I'm growing tired of this constant heartbreaking. I yearn for you, my family. All these random fucking people. Some swear they're hot shit. Others are cool as ice cream. And with them it's great! We converse and connect and conversation forms high and flows powerfully and smoothly and rockets foreward full of energy and intrigue. As perfect strangers we smile passionately. Our banter deeply plunges into substance and it's delightful.

And then, with equal grace it dissolves. And again you're lonely. Again you seek a social group. I'm at the ridiculous Australian island called Magnetic Island. I swear to gawd I've befriended a third of the people here. Tonight's the 3rd night and I know it's our last and I'm fucking hurt again. What's the point?

Nobody we've met is nearly as fun or happy or cool as any of you. And the damn Canadians. Bunch of wankers. It's funny, many Canadians travel but few Americans do. So locals naturally think I'm Canadian. Then I tell them I'm not and they apologize. They tell me when Canadians are called American it pisses them off. WHAT THE FUCK! Before I noticed that trend of comments, I gave all Canadians a chance like the bubbly Minx you all know. And I've met only 4 cool ones (we've met countless in total). The rest either just suck or are ASSHOLES. Damn I'm in a bad mood. Sorry to send another depressing letter. You're the only one's I've told this to, like the whole lonely thing and all. I see your faces through everyday. My heart cramps when I do.

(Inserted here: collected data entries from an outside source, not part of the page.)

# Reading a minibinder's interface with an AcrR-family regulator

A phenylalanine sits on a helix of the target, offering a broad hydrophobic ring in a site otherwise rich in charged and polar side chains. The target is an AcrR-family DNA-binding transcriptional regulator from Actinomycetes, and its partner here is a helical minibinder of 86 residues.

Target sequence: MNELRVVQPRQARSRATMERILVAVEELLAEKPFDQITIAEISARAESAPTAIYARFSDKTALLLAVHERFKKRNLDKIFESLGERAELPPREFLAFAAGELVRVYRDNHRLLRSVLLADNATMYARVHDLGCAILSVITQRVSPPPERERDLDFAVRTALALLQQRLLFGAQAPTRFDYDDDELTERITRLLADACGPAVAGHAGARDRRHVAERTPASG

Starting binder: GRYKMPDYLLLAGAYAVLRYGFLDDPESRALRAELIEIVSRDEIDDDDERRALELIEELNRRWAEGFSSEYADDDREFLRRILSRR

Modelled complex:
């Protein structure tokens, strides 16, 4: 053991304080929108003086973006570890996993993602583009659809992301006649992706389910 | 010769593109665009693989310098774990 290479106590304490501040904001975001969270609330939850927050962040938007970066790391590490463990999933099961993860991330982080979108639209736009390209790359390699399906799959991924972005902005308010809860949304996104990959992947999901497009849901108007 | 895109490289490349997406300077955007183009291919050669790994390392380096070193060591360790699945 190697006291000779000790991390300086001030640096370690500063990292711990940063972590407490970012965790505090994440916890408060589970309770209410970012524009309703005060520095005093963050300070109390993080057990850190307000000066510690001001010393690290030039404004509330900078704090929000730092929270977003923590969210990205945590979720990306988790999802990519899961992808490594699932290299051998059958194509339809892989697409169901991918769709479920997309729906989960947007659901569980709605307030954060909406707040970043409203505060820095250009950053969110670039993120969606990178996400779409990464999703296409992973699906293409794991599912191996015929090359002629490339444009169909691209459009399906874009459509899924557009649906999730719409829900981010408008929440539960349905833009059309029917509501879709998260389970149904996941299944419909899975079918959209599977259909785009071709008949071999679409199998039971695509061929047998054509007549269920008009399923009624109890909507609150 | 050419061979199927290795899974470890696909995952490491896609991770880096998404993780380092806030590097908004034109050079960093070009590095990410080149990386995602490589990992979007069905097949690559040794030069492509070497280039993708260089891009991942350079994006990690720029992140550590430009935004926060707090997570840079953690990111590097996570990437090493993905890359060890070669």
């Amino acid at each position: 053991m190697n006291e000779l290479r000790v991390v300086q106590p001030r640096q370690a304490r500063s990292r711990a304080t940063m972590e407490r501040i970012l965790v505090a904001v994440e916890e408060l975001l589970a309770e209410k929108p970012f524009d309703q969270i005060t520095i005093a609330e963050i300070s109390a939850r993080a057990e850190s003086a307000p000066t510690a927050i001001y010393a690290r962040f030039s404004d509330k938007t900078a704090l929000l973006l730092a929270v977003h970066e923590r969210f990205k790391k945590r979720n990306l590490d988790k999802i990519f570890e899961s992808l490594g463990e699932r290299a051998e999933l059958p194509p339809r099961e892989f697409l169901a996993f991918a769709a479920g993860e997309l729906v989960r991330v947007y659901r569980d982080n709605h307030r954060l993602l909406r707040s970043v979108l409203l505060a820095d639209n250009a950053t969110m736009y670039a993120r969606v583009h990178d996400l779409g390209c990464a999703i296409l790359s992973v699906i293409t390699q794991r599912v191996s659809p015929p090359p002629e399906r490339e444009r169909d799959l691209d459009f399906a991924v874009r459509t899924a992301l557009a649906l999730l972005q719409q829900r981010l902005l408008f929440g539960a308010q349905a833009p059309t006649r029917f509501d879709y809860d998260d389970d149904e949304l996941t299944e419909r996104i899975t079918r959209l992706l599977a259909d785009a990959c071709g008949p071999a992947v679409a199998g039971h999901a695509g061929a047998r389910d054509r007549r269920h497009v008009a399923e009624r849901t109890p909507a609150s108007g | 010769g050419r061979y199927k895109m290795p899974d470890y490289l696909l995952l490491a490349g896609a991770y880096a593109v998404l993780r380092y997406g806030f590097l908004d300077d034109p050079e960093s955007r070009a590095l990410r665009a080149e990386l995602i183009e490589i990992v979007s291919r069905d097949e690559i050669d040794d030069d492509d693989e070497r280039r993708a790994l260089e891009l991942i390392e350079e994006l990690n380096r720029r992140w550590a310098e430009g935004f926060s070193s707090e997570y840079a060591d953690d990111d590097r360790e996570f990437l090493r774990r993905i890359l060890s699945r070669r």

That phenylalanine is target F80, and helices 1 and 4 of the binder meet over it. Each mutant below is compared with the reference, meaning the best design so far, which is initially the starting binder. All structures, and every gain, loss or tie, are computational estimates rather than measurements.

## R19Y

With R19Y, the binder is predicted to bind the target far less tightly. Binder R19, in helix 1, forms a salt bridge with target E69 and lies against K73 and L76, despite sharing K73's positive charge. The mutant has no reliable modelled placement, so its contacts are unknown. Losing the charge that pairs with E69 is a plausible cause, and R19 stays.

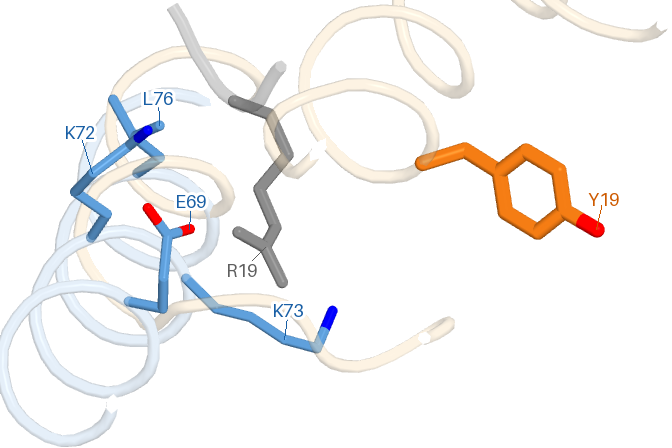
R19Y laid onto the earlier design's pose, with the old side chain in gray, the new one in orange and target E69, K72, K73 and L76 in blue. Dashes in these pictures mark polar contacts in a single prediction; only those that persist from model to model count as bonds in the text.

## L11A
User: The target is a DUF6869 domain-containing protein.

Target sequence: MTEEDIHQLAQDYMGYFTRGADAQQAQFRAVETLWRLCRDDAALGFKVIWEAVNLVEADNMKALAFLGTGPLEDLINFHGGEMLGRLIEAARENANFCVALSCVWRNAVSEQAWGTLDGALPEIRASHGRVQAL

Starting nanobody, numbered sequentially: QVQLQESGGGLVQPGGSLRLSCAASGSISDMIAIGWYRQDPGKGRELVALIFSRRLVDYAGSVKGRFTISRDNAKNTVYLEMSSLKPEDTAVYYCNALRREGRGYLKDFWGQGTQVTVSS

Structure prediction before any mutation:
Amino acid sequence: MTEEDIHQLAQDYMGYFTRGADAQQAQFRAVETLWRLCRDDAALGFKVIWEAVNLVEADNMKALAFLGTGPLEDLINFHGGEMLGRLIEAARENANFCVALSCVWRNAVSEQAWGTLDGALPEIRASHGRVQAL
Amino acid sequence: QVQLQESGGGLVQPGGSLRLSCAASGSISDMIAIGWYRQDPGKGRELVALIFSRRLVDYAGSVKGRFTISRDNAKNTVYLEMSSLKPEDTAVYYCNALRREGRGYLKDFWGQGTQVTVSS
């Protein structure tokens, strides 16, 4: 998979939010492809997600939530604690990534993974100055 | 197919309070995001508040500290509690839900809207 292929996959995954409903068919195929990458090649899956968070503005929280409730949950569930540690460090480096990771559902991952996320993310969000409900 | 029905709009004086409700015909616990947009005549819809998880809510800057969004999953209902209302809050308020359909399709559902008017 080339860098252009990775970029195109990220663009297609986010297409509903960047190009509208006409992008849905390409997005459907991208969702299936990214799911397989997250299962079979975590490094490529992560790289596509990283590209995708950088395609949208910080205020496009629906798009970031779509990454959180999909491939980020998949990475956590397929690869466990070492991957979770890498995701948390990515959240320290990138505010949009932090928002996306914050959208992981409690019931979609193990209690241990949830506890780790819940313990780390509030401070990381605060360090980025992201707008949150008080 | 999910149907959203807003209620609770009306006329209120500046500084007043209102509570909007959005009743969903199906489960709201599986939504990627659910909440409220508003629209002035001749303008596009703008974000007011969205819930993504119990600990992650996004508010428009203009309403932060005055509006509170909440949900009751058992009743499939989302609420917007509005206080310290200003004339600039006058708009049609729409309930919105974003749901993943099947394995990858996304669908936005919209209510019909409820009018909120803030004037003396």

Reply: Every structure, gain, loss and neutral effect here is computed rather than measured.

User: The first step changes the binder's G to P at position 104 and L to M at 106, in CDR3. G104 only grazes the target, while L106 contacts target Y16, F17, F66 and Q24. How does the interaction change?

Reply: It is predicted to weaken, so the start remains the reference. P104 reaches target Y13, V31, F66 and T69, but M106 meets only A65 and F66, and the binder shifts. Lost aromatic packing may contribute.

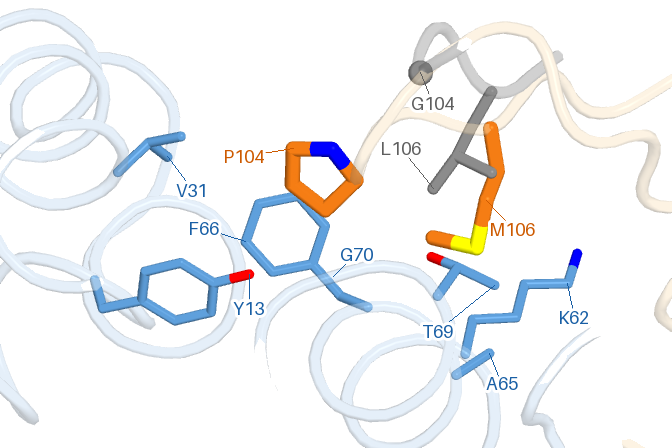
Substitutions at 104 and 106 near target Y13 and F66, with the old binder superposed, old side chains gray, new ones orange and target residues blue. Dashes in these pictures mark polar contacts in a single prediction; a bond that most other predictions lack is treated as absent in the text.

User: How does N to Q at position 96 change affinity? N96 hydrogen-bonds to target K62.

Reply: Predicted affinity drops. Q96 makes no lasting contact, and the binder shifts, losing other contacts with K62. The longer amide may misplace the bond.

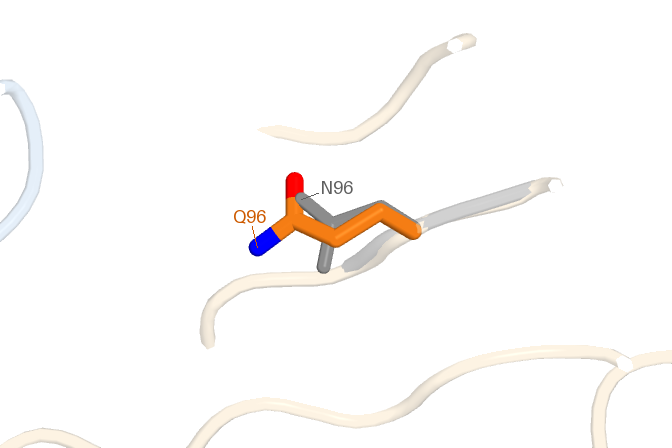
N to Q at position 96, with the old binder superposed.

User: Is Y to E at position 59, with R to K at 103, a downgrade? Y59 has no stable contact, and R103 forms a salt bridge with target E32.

I know this is a fucking gnarly experience and I'm so lucky and blah blah blah, and at the end I'll be all strong 'n' shit. But fuck that. Right now, in this gawd damn bunk bed, in this gawd damn cabin, on this gawd damn island, my heart aches. That's where the pain is—my heart.

I'm sure I'll get over this, and be better off when I do. But right now it hurts. Damn it. Please come meet up with us. And I don't say that because I need you here. I don't, though I'd like it. Really, I love you all and want you to travel and see the world. This really is cool. Gawd I'm a mess. I miss how Laurie felt in my arms.

Sometimes a bunch of stuff goes around in your head and you can't stop it. So you write it down and it feels better. I feel better. Thanks. Good talk haha.

I'm gonna smoke a cig and sleep. Write the second half of this crazy fucking letter when the sun shines again.

Oh! Before I drift off to dreamland, I must quickly remark how much I appreciate every comment and email and message. I see you speaking when I read them. I hear you when I read them. They're like little hugs and keep me going. Fuckin love you.